= To do =
Your answer should consist of the lines in the following data that contain "lasting".

= Information shown =
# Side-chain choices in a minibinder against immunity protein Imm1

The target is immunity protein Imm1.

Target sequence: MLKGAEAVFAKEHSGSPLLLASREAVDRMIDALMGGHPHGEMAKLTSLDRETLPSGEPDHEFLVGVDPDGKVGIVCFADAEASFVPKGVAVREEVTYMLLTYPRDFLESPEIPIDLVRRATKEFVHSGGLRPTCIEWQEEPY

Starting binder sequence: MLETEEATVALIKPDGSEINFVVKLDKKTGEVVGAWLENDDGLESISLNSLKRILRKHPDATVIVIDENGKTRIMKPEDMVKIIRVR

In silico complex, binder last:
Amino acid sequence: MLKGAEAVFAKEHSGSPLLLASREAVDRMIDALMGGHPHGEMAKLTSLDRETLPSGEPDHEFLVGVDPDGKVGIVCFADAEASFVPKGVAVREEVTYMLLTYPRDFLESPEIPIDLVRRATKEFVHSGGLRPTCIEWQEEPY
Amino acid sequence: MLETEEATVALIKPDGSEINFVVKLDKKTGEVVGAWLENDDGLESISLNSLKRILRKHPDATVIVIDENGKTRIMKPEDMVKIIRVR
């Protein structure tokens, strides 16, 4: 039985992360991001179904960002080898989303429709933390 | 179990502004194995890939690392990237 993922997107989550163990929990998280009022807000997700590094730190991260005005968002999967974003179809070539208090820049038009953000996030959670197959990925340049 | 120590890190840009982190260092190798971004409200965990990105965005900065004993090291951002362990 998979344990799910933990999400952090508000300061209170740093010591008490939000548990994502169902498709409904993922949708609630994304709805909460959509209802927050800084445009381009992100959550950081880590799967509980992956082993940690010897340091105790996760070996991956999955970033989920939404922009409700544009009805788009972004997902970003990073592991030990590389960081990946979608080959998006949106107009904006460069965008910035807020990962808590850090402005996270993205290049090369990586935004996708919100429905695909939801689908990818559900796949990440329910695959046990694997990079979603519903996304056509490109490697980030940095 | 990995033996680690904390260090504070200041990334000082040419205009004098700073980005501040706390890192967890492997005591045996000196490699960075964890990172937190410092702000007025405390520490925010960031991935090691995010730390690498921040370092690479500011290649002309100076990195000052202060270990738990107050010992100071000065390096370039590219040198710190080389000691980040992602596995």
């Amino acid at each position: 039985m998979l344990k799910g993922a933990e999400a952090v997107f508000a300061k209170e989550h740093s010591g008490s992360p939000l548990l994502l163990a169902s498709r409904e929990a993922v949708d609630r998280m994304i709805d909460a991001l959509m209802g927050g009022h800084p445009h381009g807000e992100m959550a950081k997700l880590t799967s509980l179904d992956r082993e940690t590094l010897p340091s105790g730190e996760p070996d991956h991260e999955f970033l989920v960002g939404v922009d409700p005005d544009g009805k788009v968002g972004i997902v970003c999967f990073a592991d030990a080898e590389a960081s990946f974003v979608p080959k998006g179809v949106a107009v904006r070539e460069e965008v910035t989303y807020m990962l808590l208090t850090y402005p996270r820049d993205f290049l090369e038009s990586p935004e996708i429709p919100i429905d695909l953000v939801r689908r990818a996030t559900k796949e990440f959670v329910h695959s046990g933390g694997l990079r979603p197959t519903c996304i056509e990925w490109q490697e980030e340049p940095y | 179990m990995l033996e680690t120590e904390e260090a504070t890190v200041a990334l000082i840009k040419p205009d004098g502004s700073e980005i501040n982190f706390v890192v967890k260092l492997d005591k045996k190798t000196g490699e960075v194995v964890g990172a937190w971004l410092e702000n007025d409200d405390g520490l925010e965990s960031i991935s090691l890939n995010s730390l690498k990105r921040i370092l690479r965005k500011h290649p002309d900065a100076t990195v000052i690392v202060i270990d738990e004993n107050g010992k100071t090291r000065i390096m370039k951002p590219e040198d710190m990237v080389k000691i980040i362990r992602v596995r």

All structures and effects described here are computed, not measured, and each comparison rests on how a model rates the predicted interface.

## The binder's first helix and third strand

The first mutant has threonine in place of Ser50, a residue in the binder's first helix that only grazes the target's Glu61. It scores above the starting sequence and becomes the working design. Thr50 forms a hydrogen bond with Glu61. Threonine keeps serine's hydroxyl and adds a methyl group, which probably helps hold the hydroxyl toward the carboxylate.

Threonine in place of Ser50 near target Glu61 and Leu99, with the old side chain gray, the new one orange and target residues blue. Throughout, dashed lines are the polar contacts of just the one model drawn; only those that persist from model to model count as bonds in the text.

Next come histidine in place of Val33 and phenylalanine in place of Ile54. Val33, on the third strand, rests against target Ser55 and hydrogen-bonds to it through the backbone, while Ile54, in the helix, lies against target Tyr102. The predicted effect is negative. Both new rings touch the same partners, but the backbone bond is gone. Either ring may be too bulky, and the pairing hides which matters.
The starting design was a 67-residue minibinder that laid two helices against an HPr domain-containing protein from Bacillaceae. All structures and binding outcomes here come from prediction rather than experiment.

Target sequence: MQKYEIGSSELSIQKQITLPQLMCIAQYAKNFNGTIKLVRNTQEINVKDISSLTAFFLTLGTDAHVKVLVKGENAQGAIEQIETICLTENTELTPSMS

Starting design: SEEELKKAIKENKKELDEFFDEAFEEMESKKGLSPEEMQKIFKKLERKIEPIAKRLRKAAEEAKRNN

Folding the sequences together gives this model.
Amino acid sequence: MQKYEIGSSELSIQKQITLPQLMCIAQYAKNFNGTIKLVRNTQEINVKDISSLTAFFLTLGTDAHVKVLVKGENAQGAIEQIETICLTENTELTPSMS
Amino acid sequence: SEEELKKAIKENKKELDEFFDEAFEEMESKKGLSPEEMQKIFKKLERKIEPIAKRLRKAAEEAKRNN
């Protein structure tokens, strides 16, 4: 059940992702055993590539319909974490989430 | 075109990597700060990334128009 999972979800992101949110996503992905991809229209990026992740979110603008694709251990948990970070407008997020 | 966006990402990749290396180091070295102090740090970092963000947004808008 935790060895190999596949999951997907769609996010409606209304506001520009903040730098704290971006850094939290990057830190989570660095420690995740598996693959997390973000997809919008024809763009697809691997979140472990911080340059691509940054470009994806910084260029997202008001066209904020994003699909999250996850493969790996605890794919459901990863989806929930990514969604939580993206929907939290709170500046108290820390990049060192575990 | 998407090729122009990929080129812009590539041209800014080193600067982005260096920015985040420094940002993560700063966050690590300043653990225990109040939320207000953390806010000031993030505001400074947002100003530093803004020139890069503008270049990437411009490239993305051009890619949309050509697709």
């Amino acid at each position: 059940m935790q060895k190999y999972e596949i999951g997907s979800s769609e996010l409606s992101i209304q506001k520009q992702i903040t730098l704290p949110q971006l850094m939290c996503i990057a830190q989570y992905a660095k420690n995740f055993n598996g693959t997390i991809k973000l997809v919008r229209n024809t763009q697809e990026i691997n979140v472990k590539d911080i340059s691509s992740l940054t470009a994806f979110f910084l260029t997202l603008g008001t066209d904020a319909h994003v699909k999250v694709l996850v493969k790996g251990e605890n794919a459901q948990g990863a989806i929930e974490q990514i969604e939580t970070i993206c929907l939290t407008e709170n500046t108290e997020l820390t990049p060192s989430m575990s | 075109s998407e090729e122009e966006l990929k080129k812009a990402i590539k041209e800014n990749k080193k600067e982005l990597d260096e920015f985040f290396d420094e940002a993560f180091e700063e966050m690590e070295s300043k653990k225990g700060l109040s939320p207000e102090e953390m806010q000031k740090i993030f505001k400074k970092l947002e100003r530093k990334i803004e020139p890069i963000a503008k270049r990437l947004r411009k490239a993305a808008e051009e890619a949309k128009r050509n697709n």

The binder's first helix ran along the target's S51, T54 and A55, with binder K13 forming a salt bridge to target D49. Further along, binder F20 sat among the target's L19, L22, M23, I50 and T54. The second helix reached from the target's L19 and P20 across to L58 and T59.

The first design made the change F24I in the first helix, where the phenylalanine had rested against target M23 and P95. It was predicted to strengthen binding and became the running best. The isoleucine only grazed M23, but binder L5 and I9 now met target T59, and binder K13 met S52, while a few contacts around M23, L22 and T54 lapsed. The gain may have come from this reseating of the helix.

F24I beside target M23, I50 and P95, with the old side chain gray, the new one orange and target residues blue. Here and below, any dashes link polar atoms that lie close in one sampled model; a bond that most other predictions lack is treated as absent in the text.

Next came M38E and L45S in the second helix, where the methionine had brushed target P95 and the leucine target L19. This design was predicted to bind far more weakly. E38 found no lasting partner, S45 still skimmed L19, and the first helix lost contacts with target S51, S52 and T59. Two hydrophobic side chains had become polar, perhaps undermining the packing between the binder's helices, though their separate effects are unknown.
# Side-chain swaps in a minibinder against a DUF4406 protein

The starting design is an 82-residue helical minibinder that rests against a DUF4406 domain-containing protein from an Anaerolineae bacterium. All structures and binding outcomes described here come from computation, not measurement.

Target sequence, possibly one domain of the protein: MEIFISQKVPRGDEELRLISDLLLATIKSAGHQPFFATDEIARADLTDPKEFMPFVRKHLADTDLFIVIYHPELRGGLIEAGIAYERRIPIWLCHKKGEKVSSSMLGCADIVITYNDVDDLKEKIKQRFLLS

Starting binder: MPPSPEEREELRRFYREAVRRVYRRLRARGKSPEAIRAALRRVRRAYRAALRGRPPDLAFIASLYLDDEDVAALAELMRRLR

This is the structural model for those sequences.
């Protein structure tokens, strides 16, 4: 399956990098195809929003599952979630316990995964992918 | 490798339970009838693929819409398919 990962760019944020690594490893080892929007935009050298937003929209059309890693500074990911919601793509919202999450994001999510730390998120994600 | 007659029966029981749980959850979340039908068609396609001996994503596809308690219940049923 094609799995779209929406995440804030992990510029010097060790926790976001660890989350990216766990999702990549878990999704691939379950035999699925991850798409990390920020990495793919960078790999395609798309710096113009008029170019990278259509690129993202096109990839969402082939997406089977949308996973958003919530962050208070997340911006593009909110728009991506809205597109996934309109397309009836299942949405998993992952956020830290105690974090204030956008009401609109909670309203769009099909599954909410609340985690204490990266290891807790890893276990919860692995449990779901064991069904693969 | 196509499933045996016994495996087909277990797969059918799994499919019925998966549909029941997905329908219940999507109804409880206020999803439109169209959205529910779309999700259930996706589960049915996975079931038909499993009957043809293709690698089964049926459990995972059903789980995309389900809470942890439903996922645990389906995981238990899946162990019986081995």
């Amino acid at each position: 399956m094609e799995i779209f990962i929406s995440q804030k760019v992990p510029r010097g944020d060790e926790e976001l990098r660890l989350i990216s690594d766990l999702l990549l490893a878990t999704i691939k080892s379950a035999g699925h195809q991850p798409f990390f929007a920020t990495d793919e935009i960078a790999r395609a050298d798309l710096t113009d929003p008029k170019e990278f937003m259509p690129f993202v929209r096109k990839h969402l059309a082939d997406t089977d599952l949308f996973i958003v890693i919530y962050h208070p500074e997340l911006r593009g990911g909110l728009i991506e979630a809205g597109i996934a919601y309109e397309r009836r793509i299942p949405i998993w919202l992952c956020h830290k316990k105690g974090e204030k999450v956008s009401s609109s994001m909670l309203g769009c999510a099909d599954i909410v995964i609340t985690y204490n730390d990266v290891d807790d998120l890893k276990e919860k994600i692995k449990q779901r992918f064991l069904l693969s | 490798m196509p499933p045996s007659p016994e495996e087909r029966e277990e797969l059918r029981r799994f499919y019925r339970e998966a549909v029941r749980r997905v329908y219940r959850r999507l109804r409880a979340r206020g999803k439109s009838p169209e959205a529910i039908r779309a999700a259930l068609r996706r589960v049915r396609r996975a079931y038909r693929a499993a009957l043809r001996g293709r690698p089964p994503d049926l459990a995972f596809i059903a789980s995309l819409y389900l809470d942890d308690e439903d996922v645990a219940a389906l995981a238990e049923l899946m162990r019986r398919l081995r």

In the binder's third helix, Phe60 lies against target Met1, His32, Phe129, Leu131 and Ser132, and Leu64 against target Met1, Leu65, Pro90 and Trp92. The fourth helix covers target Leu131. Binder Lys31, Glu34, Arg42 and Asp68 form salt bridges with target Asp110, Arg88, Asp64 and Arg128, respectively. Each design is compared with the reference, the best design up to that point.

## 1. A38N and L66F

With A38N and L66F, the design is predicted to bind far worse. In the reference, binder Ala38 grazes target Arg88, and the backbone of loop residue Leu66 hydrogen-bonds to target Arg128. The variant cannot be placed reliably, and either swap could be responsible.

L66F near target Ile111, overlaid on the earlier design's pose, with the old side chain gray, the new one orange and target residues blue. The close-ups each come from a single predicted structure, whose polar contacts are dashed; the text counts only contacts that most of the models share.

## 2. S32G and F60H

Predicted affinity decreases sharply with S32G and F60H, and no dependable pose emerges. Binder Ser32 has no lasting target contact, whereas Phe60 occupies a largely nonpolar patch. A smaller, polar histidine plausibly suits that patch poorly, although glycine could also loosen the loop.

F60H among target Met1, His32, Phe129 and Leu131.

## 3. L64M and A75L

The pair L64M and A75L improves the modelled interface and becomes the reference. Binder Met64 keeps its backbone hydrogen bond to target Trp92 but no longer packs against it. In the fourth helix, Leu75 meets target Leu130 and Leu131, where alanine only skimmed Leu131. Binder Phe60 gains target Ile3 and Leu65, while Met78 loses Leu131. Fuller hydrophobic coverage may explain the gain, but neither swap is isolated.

= Response to the exercise =
Next came M38E and L45S in the second helix, where the methionine had brushed target P95 and the leucine target L19. This design was predicted to bind far more weakly. E38 found no lasting partner, S45 still skimmed L19, and the first helix lost contacts with target S51, S52 and T59. Two hydrophobic side chains had become polar, perhaps undermining the packing between the binder's helices, though their separate effects are unknown.
Predicted affinity decreases sharply with S32G and F60H, and no dependable pose emerges. Binder Ser32 has no lasting target contact, whereas Phe60 occupies a largely nonpolar patch. A smaller, polar histidine plausibly suits that patch poorly, although glycine could also loosen the loop.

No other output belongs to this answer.